→ **PROBLEM DESCRIPTION**:
For every record, give an exact copy that has no pictures in it.

→ **EXTRACTED INFORMATION**:
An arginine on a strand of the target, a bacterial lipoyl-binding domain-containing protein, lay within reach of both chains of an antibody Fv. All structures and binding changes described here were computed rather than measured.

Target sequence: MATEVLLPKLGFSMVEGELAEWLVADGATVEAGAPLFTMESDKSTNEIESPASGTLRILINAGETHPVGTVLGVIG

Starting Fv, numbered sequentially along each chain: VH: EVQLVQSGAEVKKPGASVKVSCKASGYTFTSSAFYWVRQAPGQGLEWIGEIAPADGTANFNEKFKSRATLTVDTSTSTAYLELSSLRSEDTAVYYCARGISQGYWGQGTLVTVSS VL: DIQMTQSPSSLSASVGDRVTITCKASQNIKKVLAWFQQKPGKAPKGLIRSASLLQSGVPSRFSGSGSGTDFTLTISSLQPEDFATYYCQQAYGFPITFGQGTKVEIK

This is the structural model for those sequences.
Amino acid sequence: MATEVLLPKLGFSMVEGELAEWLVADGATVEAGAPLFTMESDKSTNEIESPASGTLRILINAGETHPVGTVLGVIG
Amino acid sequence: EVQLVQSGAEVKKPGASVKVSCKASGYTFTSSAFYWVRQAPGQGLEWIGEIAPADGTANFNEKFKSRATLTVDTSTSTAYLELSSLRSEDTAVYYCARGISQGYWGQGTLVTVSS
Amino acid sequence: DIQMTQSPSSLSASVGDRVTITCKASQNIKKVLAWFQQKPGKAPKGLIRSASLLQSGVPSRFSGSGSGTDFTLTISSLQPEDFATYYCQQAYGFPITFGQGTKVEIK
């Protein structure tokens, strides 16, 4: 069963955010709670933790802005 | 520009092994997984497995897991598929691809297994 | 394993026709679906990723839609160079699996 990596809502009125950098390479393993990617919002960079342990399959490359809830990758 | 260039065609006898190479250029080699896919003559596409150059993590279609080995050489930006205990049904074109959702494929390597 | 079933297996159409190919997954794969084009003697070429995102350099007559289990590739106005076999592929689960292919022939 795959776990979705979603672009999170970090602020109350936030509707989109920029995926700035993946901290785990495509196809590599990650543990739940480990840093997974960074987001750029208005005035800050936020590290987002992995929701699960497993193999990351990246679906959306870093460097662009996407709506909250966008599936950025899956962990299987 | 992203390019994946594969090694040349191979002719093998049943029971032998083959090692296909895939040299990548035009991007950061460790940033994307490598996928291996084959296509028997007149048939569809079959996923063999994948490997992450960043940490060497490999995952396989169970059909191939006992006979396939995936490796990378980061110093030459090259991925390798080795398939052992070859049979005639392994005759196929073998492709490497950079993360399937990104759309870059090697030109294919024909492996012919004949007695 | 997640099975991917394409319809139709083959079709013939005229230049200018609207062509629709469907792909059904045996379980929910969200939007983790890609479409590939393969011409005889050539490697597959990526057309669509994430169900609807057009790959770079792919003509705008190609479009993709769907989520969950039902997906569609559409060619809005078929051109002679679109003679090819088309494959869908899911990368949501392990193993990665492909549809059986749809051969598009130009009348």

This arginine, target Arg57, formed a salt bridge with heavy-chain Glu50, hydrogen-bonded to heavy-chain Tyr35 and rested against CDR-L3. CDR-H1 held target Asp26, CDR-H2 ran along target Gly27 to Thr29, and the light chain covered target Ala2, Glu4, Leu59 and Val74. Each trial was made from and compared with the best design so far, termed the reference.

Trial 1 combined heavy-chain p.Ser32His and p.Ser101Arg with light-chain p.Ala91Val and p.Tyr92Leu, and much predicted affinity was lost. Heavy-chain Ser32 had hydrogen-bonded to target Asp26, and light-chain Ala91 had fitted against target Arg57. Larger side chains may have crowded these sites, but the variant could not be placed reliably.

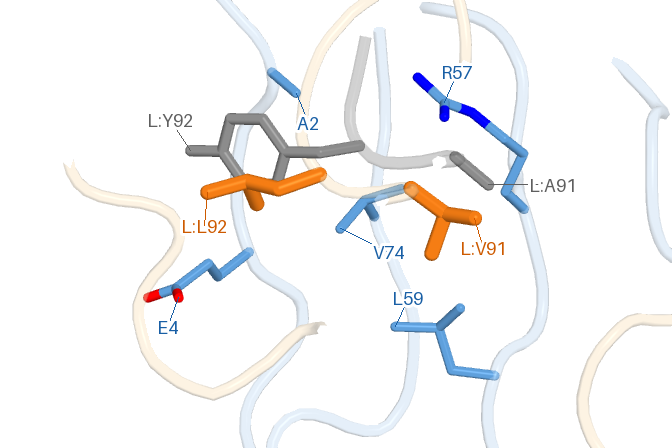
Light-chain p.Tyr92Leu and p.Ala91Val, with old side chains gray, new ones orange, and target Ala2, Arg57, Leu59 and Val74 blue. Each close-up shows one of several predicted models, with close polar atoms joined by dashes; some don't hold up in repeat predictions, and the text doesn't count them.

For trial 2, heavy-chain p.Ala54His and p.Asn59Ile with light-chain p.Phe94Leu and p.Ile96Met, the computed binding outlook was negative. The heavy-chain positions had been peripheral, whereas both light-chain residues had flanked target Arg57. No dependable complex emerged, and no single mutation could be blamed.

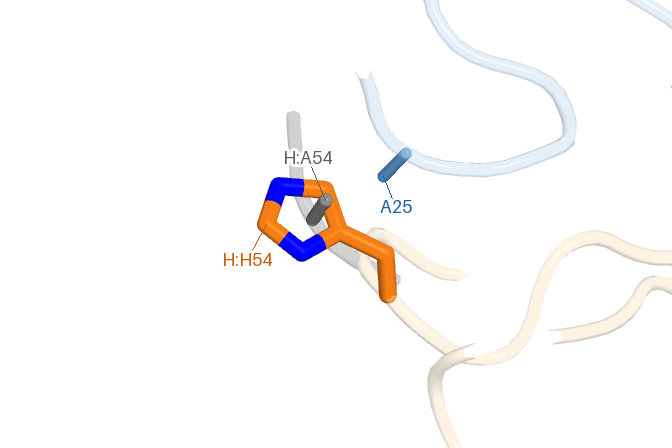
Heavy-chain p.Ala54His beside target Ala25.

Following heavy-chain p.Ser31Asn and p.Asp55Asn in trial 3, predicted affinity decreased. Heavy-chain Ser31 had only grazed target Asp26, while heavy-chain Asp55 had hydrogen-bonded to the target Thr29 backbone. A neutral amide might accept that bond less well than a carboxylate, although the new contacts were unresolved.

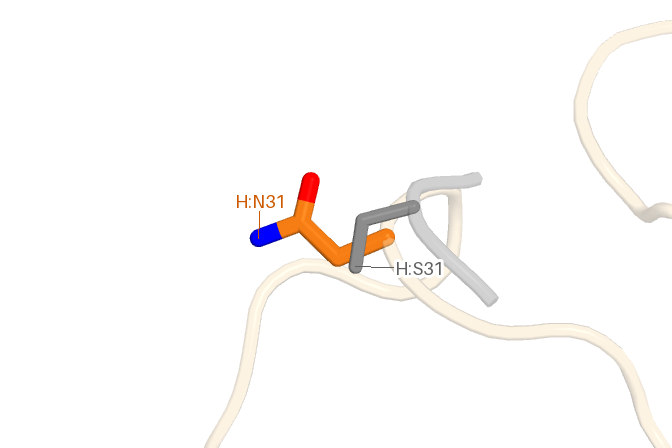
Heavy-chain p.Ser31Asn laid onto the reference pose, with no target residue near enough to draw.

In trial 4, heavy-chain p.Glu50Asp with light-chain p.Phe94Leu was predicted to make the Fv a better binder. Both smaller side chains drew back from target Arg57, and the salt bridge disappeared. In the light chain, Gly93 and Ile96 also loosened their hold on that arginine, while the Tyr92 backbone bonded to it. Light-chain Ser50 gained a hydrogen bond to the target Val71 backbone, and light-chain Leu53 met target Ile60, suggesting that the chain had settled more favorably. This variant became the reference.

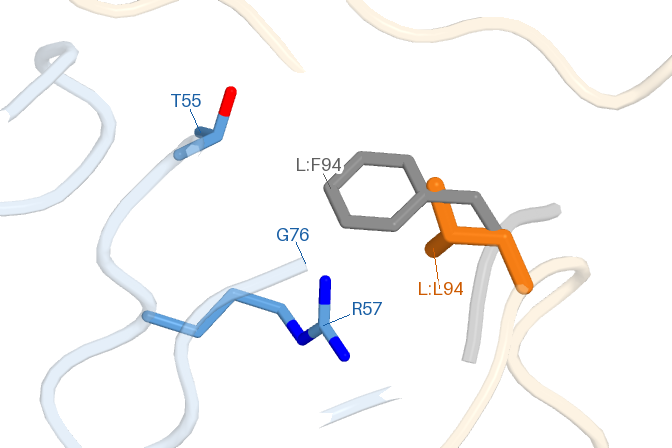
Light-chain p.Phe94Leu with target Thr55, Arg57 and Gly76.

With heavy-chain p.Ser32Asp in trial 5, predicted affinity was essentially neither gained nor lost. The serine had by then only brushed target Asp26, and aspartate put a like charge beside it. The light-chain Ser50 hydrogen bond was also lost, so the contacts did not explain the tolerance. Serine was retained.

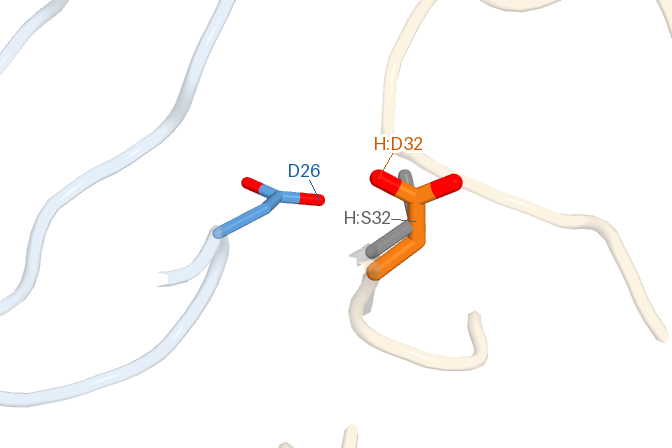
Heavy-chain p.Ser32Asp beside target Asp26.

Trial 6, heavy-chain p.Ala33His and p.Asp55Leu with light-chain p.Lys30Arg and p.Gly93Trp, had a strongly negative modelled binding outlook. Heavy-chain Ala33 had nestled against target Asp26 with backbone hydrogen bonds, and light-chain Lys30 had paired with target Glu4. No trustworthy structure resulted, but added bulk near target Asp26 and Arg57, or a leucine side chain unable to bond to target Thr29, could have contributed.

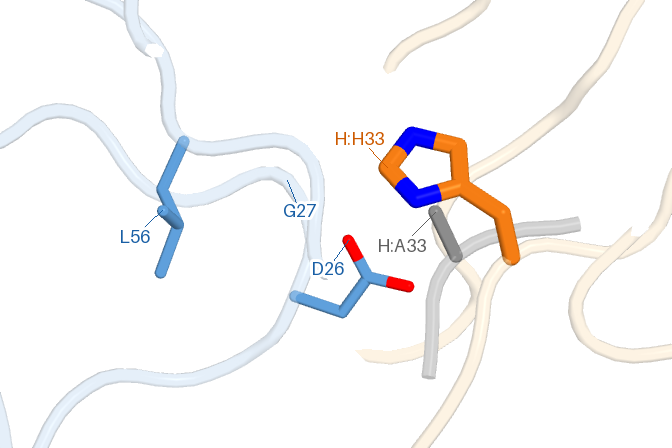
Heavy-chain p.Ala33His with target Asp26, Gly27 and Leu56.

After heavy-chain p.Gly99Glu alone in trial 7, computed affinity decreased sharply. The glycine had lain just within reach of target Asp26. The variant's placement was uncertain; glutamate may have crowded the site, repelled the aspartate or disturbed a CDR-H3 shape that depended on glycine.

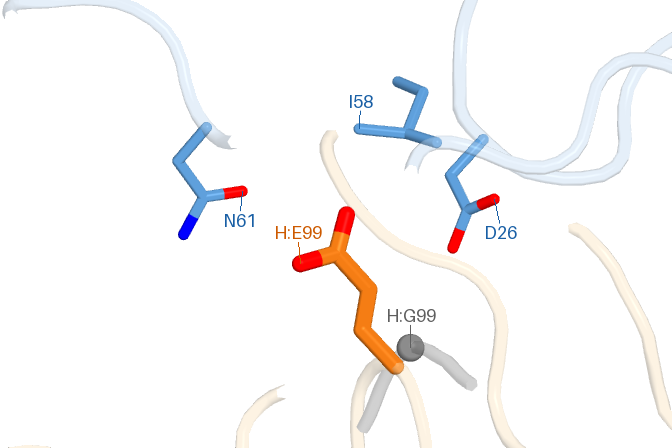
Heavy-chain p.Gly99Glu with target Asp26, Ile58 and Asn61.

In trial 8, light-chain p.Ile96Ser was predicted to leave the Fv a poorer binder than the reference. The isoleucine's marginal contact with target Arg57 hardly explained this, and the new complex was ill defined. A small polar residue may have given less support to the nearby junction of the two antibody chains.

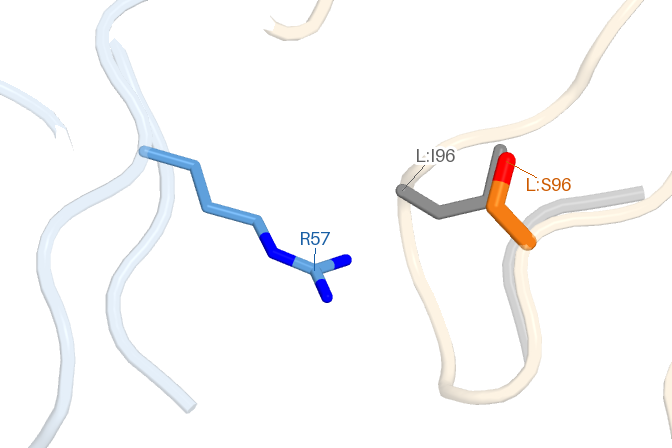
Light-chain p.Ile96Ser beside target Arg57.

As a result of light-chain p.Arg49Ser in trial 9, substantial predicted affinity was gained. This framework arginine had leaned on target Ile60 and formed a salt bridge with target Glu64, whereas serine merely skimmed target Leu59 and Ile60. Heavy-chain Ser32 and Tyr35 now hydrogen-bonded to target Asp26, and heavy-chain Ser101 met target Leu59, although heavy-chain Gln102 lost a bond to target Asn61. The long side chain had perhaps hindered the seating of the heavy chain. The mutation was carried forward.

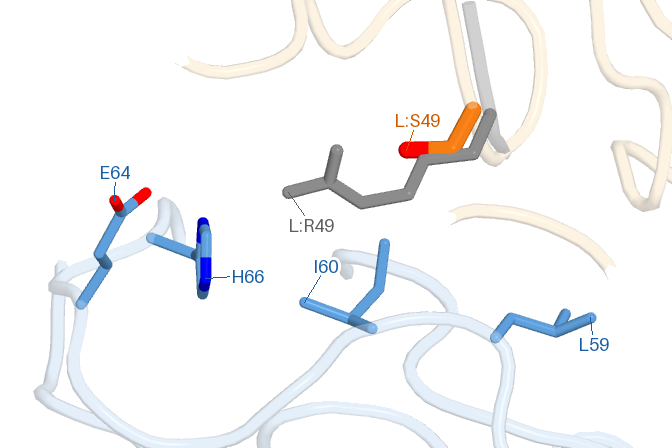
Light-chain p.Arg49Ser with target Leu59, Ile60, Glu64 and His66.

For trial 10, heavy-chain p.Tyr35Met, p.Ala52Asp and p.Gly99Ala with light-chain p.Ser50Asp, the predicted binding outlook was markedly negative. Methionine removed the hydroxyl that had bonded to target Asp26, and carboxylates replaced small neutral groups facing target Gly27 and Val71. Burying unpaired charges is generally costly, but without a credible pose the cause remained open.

→ **EXERCISE OUTPUT**:
An arginine on a strand of the target, a bacterial lipoyl-binding domain-containing protein, lay within reach of both chains of an antibody Fv. All structures and binding changes described here were computed rather than measured.

Target sequence: MATEVLLPKLGFSMVEGELAEWLVADGATVEAGAPLFTMESDKSTNEIESPASGTLRILINAGETHPVGTVLGVIG

Starting Fv, numbered sequentially along each chain: VH: EVQLVQSGAEVKKPGASVKVSCKASGYTFTSSAFYWVRQAPGQGLEWIGEIAPADGTANFNEKFKSRATLTVDTSTSTAYLELSSLRSEDTAVYYCARGISQGYWGQGTLVTVSS VL: DIQMTQSPSSLSASVGDRVTITCKASQNIKKVLAWFQQKPGKAPKGLIRSASLLQSGVPSRFSGSGSGTDFTLTISSLQPEDFATYYCQQAYGFPITFGQGTKVEIK

This is the structural model for those sequences.
Amino acid sequence: MATEVLLPKLGFSMVEGELAEWLVADGATVEAGAPLFTMESDKSTNEIESPASGTLRILINAGETHPVGTVLGVIG
Amino acid sequence: EVQLVQSGAEVKKPGASVKVSCKASGYTFTSSAFYWVRQAPGQGLEWIGEIAPADGTANFNEKFKSRATLTVDTSTSTAYLELSSLRSEDTAVYYCARGISQGYWGQGTLVTVSS
Amino acid sequence: DIQMTQSPSSLSASVGDRVTITCKASQNIKKVLAWFQQKPGKAPKGLIRSASLLQSGVPSRFSGSGSGTDFTLTISSLQPEDFATYYCQQAYGFPITFGQGTKVEIK
């Protein structure tokens, strides 16, 4: 069963955010709670933790802005 | 520009092994997984497995897991598929691809297994 | 394993026709679906990723839609160079699996 990596809502009125950098390479393993990617919002960079342990399959490359809830990758 | 260039065609006898190479250029080699896919003559596409150059993590279609080995050489930006205990049904074109959702494929390597 | 079933297996159409190919997954794969084009003697070429995102350099007559289990590739106005076999592929689960292919022939 795959776990979705979603672009999170970090602020109350936030509707989109920029995926700035993946901290785990495509196809590599990650543990739940480990840093997974960074987001750029208005005035800050936020590290987002992995929701699960497993193999990351990246679906959306870093460097662009996407709506909250966008599936950025899956962990299987 | 992203390019994946594969090694040349191979002719093998049943029971032998083959090692296909895939040299990548035009991007950061460790940033994307490598996928291996084959296509028997007149048939569809079959996923063999994948490997992450960043940490060497490999995952396989169970059909191939006992006979396939995936490796990378980061110093030459090259991925390798080795398939052992070859049979005639392994005759196929073998492709490497950079993360399937990104759309870059090697030109294919024909492996012919004949007695 | 997640099975991917394409319809139709083959079709013939005229230049200018609207062509629709469907792909059904045996379980929910969200939007983790890609479409590939393969011409005889050539490697597959990526057309669509994430169900609807057009790959770079792919003509705008190609479009993709769907989520969950039902997906569609559409060619809005078929051109002679679109003679090819088309494959869908899911990368949501392990193993990665492909549809059986749809051969598009130009009348």

This arginine, target Arg57, formed a salt bridge with heavy-chain Glu50, hydrogen-bonded to heavy-chain Tyr35 and rested against CDR-L3. CDR-H1 held target Asp26, CDR-H2 ran along target Gly27 to Thr29, and the light chain covered target Ala2, Glu4, Leu59 and Val74. Each trial was made from and compared with the best design so far, termed the reference.

Trial 1 combined heavy-chain p.Ser32His and p.Ser101Arg with light-chain p.Ala91Val and p.Tyr92Leu, and much predicted affinity was lost. Heavy-chain Ser32 had hydrogen-bonded to target Asp26, and light-chain Ala91 had fitted against target Arg57. Larger side chains may have crowded these sites, but the variant could not be placed reliably.

Light-chain p.Tyr92Leu and p.Ala91Val, with old side chains gray, new ones orange, and target Ala2, Arg57, Leu59 and Val74 blue. Each close-up shows one of several predicted models, with close polar atoms joined by dashes; some don't hold up in repeat predictions, and the text doesn't count them.

For trial 2, heavy-chain p.Ala54His and p.Asn59Ile with light-chain p.Phe94Leu and p.Ile96Met, the computed binding outlook was negative. The heavy-chain positions had been peripheral, whereas both light-chain residues had flanked target Arg57. No dependable complex emerged, and no single mutation could be blamed.

Heavy-chain p.Ala54His beside target Ala25.

Following heavy-chain p.Ser31Asn and p.Asp55Asn in trial 3, predicted affinity decreased. Heavy-chain Ser31 had only grazed target Asp26, while heavy-chain Asp55 had hydrogen-bonded to the target Thr29 backbone. A neutral amide might accept that bond less well than a carboxylate, although the new contacts were unresolved.

Heavy-chain p.Ser31Asn laid onto the reference pose, with no target residue near enough to draw.

In trial 4, heavy-chain p.Glu50Asp with light-chain p.Phe94Leu was predicted to make the Fv a better binder. Both smaller side chains drew back from target Arg57, and the salt bridge disappeared. In the light chain, Gly93 and Ile96 also loosened their hold on that arginine, while the Tyr92 backbone bonded to it. Light-chain Ser50 gained a hydrogen bond to the target Val71 backbone, and light-chain Leu53 met target Ile60, suggesting that the chain had settled more favorably. This variant became the reference.

Light-chain p.Phe94Leu with target Thr55, Arg57 and Gly76.

With heavy-chain p.Ser32Asp in trial 5, predicted affinity was essentially neither gained nor lost. The serine had by then only brushed target Asp26, and aspartate put a like charge beside it. The light-chain Ser50 hydrogen bond was also lost, so the contacts did not explain the tolerance. Serine was retained.

Heavy-chain p.Ser32Asp beside target Asp26.

Trial 6, heavy-chain p.Ala33His and p.Asp55Leu with light-chain p.Lys30Arg and p.Gly93Trp, had a strongly negative modelled binding outlook. Heavy-chain Ala33 had nestled against target Asp26 with backbone hydrogen bonds, and light-chain Lys30 had paired with target Glu4. No trustworthy structure resulted, but added bulk near target Asp26 and Arg57, or a leucine side chain unable to bond to target Thr29, could have contributed.

Heavy-chain p.Ala33His with target Asp26, Gly27 and Leu56.

After heavy-chain p.Gly99Glu alone in trial 7, computed affinity decreased sharply. The glycine had lain just within reach of target Asp26. The variant's placement was uncertain; glutamate may have crowded the site, repelled the aspartate or disturbed a CDR-H3 shape that depended on glycine.

Heavy-chain p.Gly99Glu with target Asp26, Ile58 and Asn61.

In trial 8, light-chain p.Ile96Ser was predicted to leave the Fv a poorer binder than the reference. The isoleucine's marginal contact with target Arg57 hardly explained this, and the new complex was ill defined. A small polar residue may have given less support to the nearby junction of the two antibody chains.

Light-chain p.Ile96Ser beside target Arg57.

As a result of light-chain p.Arg49Ser in trial 9, substantial predicted affinity was gained. This framework arginine had leaned on target Ile60 and formed a salt bridge with target Glu64, whereas serine merely skimmed target Leu59 and Ile60. Heavy-chain Ser32 and Tyr35 now hydrogen-bonded to target Asp26, and heavy-chain Ser101 met target Leu59, although heavy-chain Gln102 lost a bond to target Asn61. The long side chain had perhaps hindered the seating of the heavy chain. The mutation was carried forward.

Light-chain p.Arg49Ser with target Leu59, Ile60, Glu64 and His66.

For trial 10, heavy-chain p.Tyr35Met, p.Ala52Asp and p.Gly99Ala with light-chain p.Ser50Asp, the predicted binding outlook was markedly negative. Methionine removed the hydroxyl that had bonded to target Asp26, and carboxylates replaced small neutral groups facing target Gly27 and Val71. Burying unpaired charges is generally costly, but without a credible pose the cause remained open.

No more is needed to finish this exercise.